The met museum is now hosting a new exhibition in New York City which will be celebrating the instruments that have been a focal part of incredible moments throughout rock history. As it’s well noted by Rolling Stone, the Metropolitan Museum of Art will be mainly hosting an exhibit called Play It Loud: Instruments of Rock and Roll, the first major exhibition dedicated to the genre’s instruments. The exhibition is set to feature more than 130 different musical equipment used by the famous artists, from Chuck Berry and Elvis Presley to the Beatles, The Rolling Stones, Led Zeppelin, and Jimi Hendrix to Metallica and St. Vincent, along with many others. This exhibit will host all the known famous artists of rock in New York City.

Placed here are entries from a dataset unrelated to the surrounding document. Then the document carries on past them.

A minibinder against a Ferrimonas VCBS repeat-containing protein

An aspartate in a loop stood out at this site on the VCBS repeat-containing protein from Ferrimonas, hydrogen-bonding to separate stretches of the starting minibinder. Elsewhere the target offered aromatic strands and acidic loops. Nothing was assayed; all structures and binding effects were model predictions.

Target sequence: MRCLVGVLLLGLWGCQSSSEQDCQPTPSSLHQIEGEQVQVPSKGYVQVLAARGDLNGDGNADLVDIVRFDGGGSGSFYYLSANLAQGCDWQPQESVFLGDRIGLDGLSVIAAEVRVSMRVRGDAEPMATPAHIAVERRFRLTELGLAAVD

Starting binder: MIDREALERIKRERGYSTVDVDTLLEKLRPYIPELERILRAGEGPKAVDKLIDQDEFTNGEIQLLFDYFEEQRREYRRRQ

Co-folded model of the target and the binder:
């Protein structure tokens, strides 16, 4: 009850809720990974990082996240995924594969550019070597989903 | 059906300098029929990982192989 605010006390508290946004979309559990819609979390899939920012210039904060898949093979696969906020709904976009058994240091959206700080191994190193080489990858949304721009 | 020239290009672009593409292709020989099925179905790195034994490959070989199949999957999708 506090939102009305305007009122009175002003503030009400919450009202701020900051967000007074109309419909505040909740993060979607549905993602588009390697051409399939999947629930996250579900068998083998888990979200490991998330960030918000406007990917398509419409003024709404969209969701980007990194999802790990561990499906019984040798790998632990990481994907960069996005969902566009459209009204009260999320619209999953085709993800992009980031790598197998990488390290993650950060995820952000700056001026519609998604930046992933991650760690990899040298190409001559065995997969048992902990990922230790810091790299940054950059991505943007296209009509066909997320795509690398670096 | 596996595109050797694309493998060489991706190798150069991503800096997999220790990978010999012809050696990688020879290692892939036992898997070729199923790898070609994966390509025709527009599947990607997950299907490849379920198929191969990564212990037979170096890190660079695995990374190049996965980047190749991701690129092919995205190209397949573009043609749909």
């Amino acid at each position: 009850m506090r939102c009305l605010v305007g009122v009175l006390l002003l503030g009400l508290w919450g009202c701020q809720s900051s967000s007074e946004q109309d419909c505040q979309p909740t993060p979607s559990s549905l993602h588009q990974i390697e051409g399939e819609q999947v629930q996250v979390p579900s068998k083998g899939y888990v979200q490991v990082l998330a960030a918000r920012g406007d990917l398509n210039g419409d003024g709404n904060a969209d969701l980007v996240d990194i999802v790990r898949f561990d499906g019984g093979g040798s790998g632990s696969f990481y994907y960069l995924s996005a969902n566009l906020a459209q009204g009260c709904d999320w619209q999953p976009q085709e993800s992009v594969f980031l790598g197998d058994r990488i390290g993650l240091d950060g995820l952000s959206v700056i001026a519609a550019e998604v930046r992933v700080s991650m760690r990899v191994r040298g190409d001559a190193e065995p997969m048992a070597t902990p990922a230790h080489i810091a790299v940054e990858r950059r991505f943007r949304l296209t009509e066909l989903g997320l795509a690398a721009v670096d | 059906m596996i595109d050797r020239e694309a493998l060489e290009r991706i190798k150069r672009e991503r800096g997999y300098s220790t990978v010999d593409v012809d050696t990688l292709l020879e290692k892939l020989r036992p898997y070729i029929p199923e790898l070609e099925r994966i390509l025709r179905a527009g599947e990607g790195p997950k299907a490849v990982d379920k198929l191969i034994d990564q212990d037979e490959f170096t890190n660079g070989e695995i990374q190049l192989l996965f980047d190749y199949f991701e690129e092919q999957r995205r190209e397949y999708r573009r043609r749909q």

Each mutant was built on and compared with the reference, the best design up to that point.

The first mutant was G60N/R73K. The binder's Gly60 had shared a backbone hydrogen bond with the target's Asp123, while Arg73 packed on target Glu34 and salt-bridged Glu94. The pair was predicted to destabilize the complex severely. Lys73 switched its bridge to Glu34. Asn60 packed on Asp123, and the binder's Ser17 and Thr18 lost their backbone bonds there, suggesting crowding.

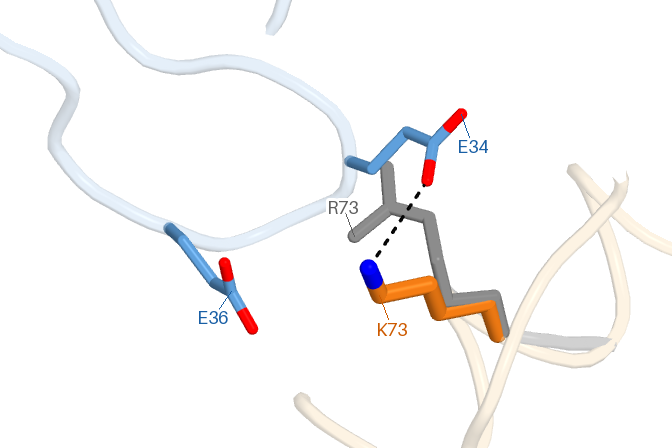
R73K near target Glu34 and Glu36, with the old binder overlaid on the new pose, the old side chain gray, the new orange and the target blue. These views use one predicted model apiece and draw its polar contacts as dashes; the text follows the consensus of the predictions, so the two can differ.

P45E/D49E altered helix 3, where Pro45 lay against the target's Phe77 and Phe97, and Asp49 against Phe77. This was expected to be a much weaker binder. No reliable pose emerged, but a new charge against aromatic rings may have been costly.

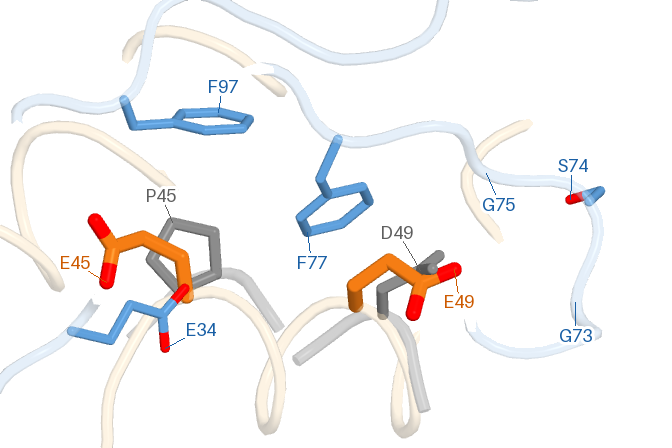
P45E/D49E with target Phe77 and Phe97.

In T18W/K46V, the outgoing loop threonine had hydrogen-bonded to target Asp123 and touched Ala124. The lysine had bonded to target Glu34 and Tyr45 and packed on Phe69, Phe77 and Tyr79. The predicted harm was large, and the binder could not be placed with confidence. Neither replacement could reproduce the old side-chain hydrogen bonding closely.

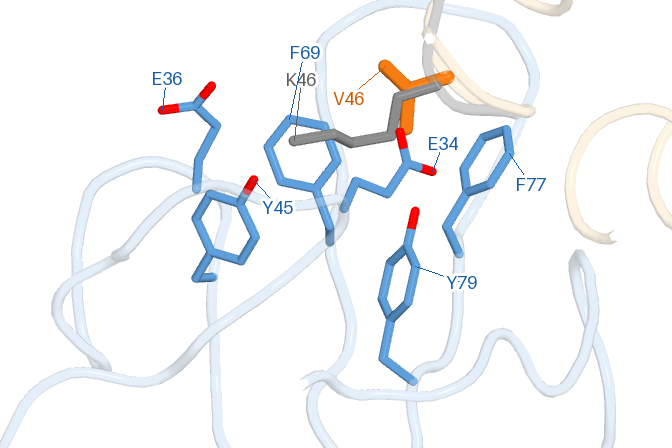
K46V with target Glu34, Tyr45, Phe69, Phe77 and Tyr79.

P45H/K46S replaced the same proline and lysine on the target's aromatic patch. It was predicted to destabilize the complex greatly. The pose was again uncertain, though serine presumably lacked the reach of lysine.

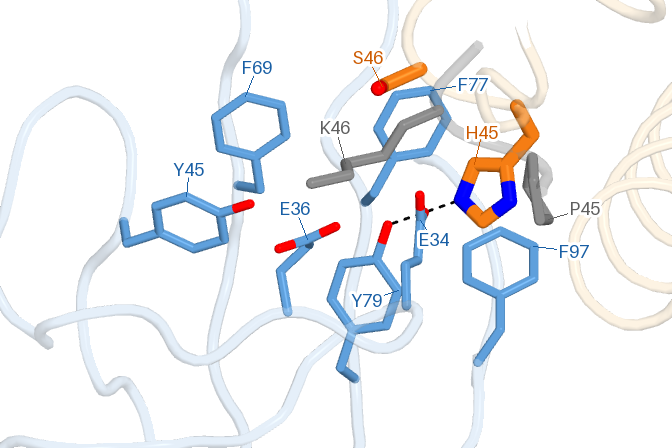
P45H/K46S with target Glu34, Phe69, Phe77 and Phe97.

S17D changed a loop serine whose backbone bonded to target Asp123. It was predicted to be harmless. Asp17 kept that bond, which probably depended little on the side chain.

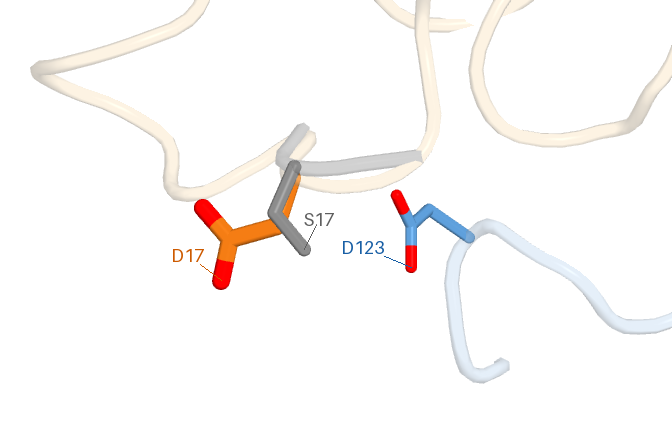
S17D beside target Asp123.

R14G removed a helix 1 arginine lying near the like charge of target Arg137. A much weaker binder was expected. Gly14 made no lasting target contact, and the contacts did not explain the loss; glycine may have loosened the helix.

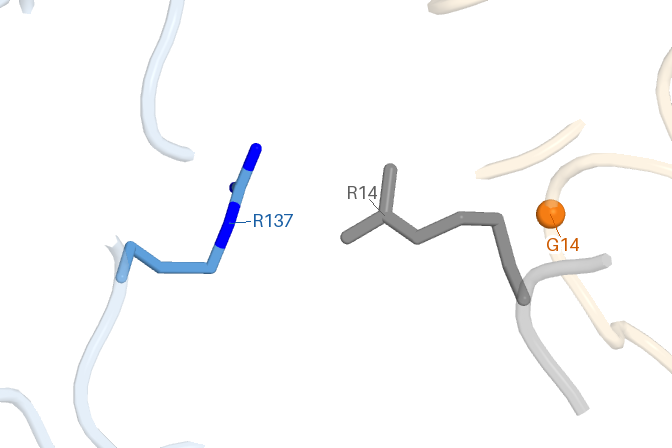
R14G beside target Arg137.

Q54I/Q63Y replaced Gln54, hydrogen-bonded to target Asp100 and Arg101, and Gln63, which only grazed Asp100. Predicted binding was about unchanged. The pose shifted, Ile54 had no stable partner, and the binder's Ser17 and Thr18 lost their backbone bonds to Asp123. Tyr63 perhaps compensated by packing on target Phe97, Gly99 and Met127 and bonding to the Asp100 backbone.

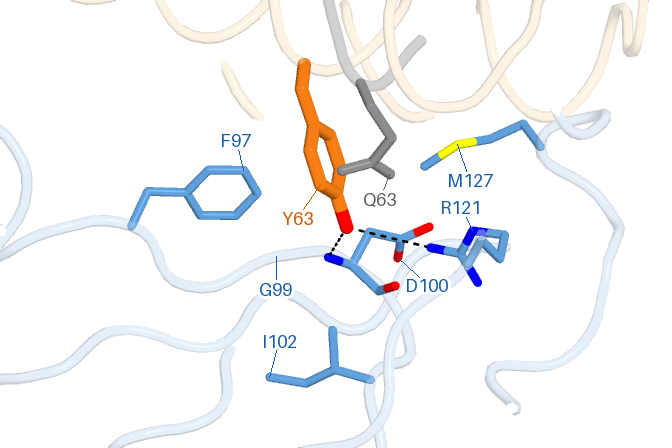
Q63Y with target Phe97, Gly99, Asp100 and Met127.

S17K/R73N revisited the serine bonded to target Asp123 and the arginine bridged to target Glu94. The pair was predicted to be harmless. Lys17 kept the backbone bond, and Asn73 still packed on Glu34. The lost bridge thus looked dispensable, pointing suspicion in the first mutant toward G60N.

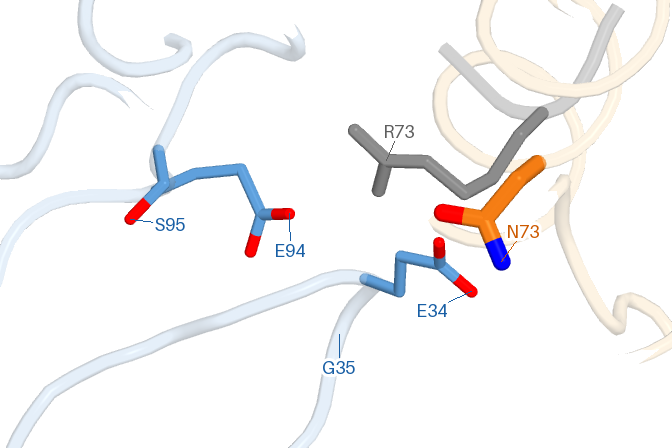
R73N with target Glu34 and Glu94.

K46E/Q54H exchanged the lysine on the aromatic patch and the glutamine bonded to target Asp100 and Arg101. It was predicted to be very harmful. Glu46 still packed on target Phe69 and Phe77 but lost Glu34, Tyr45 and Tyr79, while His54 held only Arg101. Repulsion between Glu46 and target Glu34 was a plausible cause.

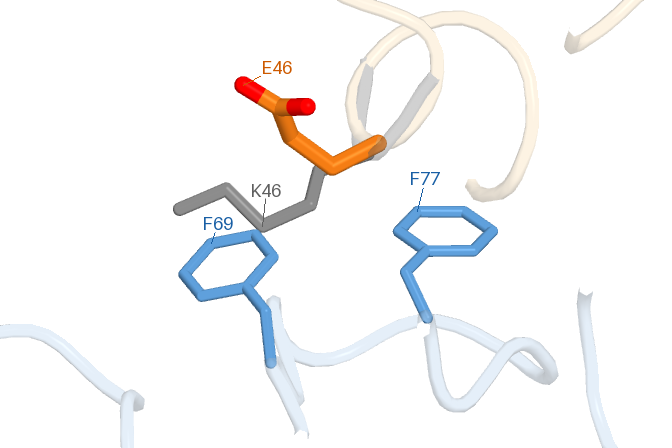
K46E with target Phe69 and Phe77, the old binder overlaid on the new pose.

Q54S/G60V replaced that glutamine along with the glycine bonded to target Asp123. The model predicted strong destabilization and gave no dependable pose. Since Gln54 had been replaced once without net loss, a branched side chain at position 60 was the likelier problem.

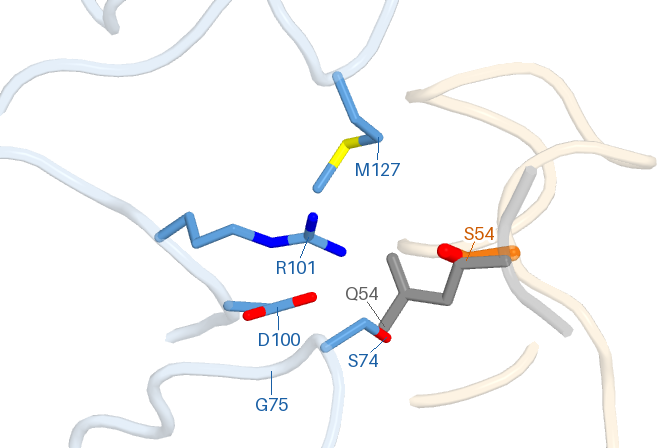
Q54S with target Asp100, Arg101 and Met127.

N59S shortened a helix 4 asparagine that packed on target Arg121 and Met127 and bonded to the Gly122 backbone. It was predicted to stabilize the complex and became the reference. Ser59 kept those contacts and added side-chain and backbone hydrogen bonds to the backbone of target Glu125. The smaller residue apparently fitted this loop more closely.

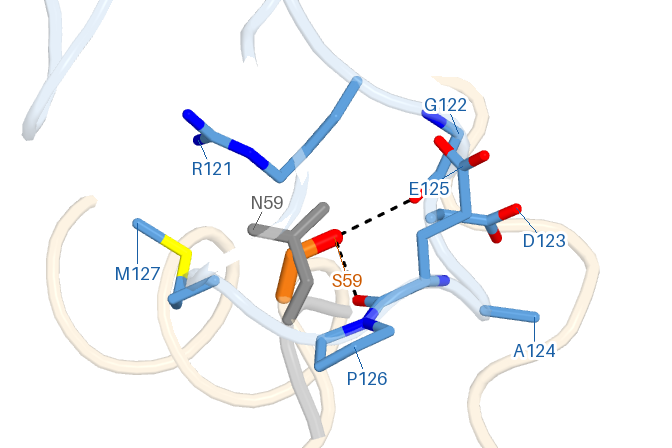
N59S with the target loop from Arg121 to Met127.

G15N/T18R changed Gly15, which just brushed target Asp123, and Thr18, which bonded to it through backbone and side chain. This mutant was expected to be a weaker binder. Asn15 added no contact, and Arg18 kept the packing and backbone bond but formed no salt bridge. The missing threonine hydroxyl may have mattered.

Reports from Rolling Stone says that the instruments were gathered from “70 private and public collections in the United States and the United Kingdom.” The exhibit will span from 1939 to 2017, featuring Hendrix’s “Flying V” guitar, Eric Clapton’s “Blackie,” Jerry Garcia’s “Wolf,” Chuck Berry’s main guitar from 1957 to 1963, St. Vincent’s 2015 electric guitar made from the remains of Pete Townshend’s smashed guitars, Keith Moon’s “Pictures of Lily” drum set, and Keith Emerson’s Moog synthesizer and Hammond organ. The all mentioned artists are true rock singers and instrumentalist who will make the exhibit fully live.
The exhibition is set to start on April 9, 2019 and will remain at The Met up until October 1, 2019. After that, the exhibit will make the permanent move to The Rock & Roll Hall of Fame in Cleveland this will create good opportunity for artists and the museum, where the art of music will be used to connect different type of artist.